---------- The records

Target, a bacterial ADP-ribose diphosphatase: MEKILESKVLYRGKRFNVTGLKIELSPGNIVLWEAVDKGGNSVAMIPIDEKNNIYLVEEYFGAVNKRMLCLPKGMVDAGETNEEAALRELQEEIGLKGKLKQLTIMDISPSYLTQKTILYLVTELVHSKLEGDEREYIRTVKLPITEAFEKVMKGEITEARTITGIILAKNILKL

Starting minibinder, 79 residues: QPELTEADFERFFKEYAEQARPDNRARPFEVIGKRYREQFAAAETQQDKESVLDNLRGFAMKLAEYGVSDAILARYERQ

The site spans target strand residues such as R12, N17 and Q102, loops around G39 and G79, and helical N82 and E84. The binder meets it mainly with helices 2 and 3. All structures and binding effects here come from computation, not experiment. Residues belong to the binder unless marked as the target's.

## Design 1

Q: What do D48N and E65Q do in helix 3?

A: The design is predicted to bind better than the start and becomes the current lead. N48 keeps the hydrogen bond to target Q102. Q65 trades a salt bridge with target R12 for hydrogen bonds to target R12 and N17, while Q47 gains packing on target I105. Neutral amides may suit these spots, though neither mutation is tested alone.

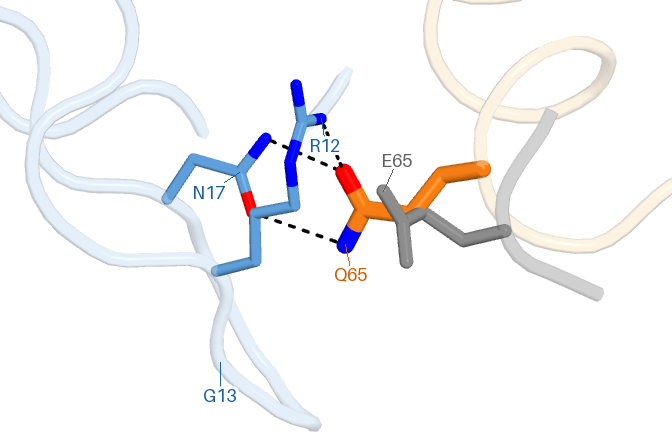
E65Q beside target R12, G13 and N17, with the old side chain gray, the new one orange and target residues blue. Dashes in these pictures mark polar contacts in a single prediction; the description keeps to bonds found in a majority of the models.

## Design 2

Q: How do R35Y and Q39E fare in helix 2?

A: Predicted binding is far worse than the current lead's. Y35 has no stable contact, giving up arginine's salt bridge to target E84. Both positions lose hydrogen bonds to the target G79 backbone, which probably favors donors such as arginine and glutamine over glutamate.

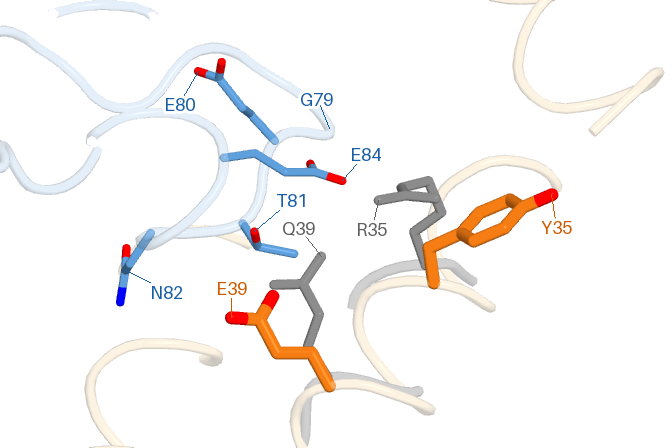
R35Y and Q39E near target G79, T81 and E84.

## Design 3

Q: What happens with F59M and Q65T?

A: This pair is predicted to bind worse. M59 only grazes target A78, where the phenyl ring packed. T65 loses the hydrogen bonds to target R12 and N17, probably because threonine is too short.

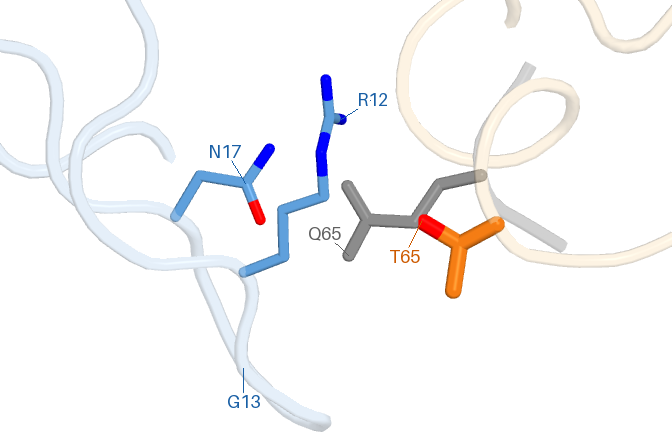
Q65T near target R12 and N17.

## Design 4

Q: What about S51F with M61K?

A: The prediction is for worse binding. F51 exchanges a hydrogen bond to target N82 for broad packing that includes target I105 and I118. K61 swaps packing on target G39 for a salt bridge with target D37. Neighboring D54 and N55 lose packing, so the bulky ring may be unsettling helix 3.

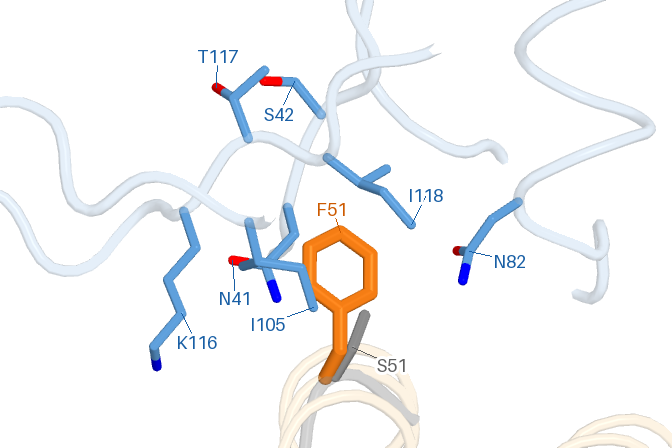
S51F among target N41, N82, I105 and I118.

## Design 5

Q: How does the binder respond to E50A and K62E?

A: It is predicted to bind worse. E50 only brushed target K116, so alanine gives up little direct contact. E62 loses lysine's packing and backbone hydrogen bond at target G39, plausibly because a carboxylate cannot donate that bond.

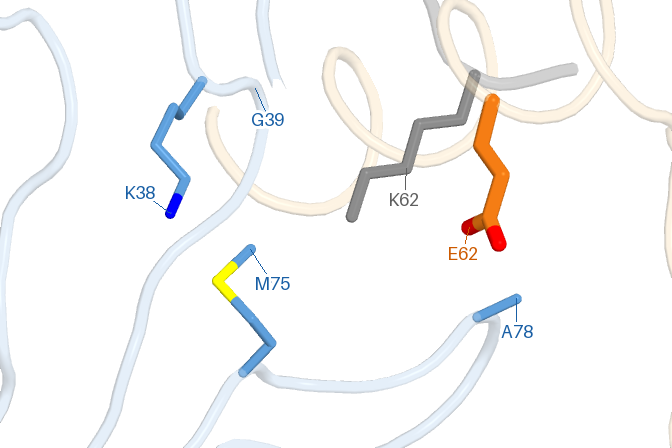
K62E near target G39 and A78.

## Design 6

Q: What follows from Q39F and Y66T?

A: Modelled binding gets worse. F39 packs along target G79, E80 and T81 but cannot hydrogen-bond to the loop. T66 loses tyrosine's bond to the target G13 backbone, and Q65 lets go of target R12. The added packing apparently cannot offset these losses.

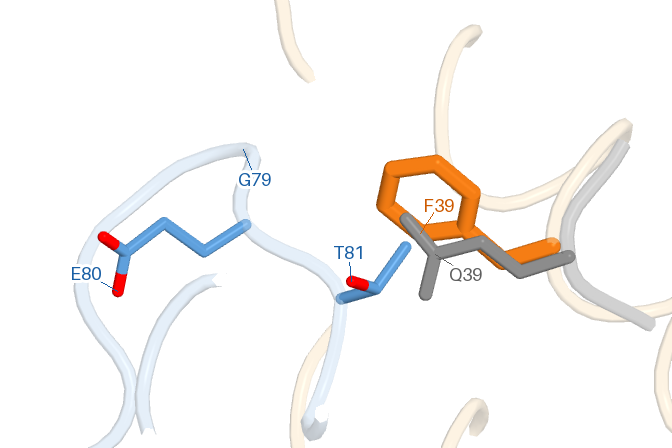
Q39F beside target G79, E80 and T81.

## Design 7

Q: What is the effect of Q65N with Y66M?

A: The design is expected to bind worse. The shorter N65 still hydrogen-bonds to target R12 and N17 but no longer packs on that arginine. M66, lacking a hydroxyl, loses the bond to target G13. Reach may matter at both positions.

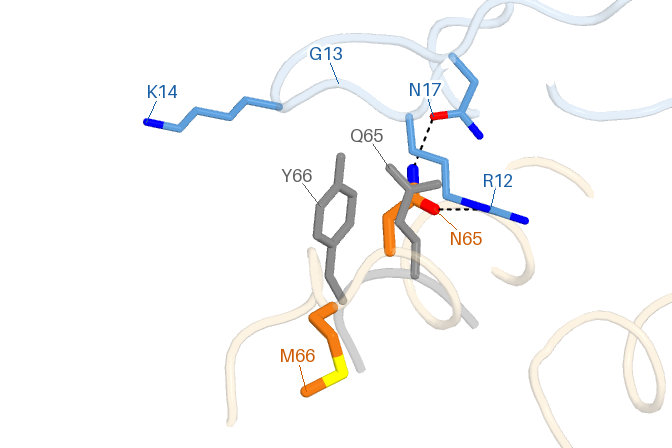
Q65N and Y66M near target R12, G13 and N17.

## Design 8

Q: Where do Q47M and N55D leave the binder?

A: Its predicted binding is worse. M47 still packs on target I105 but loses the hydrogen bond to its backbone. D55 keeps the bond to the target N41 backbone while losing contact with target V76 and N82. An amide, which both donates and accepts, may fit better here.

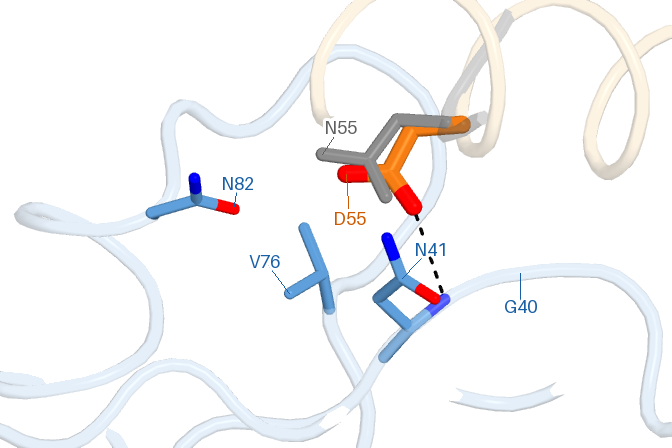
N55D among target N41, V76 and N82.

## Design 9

--------------------

Task: Exclude all images, then retype the records above without alteration.

Expected output:
Target, a bacterial ADP-ribose diphosphatase: MEKILESKVLYRGKRFNVTGLKIELSPGNIVLWEAVDKGGNSVAMIPIDEKNNIYLVEEYFGAVNKRMLCLPKGMVDAGETNEEAALRELQEEIGLKGKLKQLTIMDISPSYLTQKTILYLVTELVHSKLEGDEREYIRTVKLPITEAFEKVMKGEITEARTITGIILAKNILKL

Starting minibinder, 79 residues: QPELTEADFERFFKEYAEQARPDNRARPFEVIGKRYREQFAAAETQQDKESVLDNLRGFAMKLAEYGVSDAILARYERQ

The site spans target strand residues such as R12, N17 and Q102, loops around G39 and G79, and helical N82 and E84. The binder meets it mainly with helices 2 and 3. All structures and binding effects here come from computation, not experiment. Residues belong to the binder unless marked as the target's.

## Design 1

Q: What do D48N and E65Q do in helix 3?

A: The design is predicted to bind better than the start and becomes the current lead. N48 keeps the hydrogen bond to target Q102. Q65 trades a salt bridge with target R12 for hydrogen bonds to target R12 and N17, while Q47 gains packing on target I105. Neutral amides may suit these spots, though neither mutation is tested alone.

E65Q beside target R12, G13 and N17, with the old side chain gray, the new one orange and target residues blue. Dashes in these pictures mark polar contacts in a single prediction; the description keeps to bonds found in a majority of the models.

## Design 2

Q: How do R35Y and Q39E fare in helix 2?

A: Predicted binding is far worse than the current lead's. Y35 has no stable contact, giving up arginine's salt bridge to target E84. Both positions lose hydrogen bonds to the target G79 backbone, which probably favors donors such as arginine and glutamine over glutamate.

R35Y and Q39E near target G79, T81 and E84.

## Design 3

Q: What happens with F59M and Q65T?

A: This pair is predicted to bind worse. M59 only grazes target A78, where the phenyl ring packed. T65 loses the hydrogen bonds to target R12 and N17, probably because threonine is too short.

Q65T near target R12 and N17.

## Design 4

Q: What about S51F with M61K?

A: The prediction is for worse binding. F51 exchanges a hydrogen bond to target N82 for broad packing that includes target I105 and I118. K61 swaps packing on target G39 for a salt bridge with target D37. Neighboring D54 and N55 lose packing, so the bulky ring may be unsettling helix 3.

S51F among target N41, N82, I105 and I118.

## Design 5

Q: How does the binder respond to E50A and K62E?

A: It is predicted to bind worse. E50 only brushed target K116, so alanine gives up little direct contact. E62 loses lysine's packing and backbone hydrogen bond at target G39, plausibly because a carboxylate cannot donate that bond.

K62E near target G39 and A78.

## Design 6

Q: What follows from Q39F and Y66T?

A: Modelled binding gets worse. F39 packs along target G79, E80 and T81 but cannot hydrogen-bond to the loop. T66 loses tyrosine's bond to the target G13 backbone, and Q65 lets go of target R12. The added packing apparently cannot offset these losses.

Q39F beside target G79, E80 and T81.

## Design 7

Q: What is the effect of Q65N with Y66M?

A: The design is expected to bind worse. The shorter N65 still hydrogen-bonds to target R12 and N17 but no longer packs on that arginine. M66, lacking a hydroxyl, loses the bond to target G13. Reach may matter at both positions.

Q65N and Y66M near target R12, G13 and N17.

## Design 8

Q: Where do Q47M and N55D leave the binder?

A: Its predicted binding is worse. M47 still packs on target I105 but loses the hydrogen bond to its backbone. D55 keeps the bond to the target N41 backbone while losing contact with target V76 and N82. An amide, which both donates and accepts, may fit better here.

N55D among target N41, V76 and N82.

## Design 9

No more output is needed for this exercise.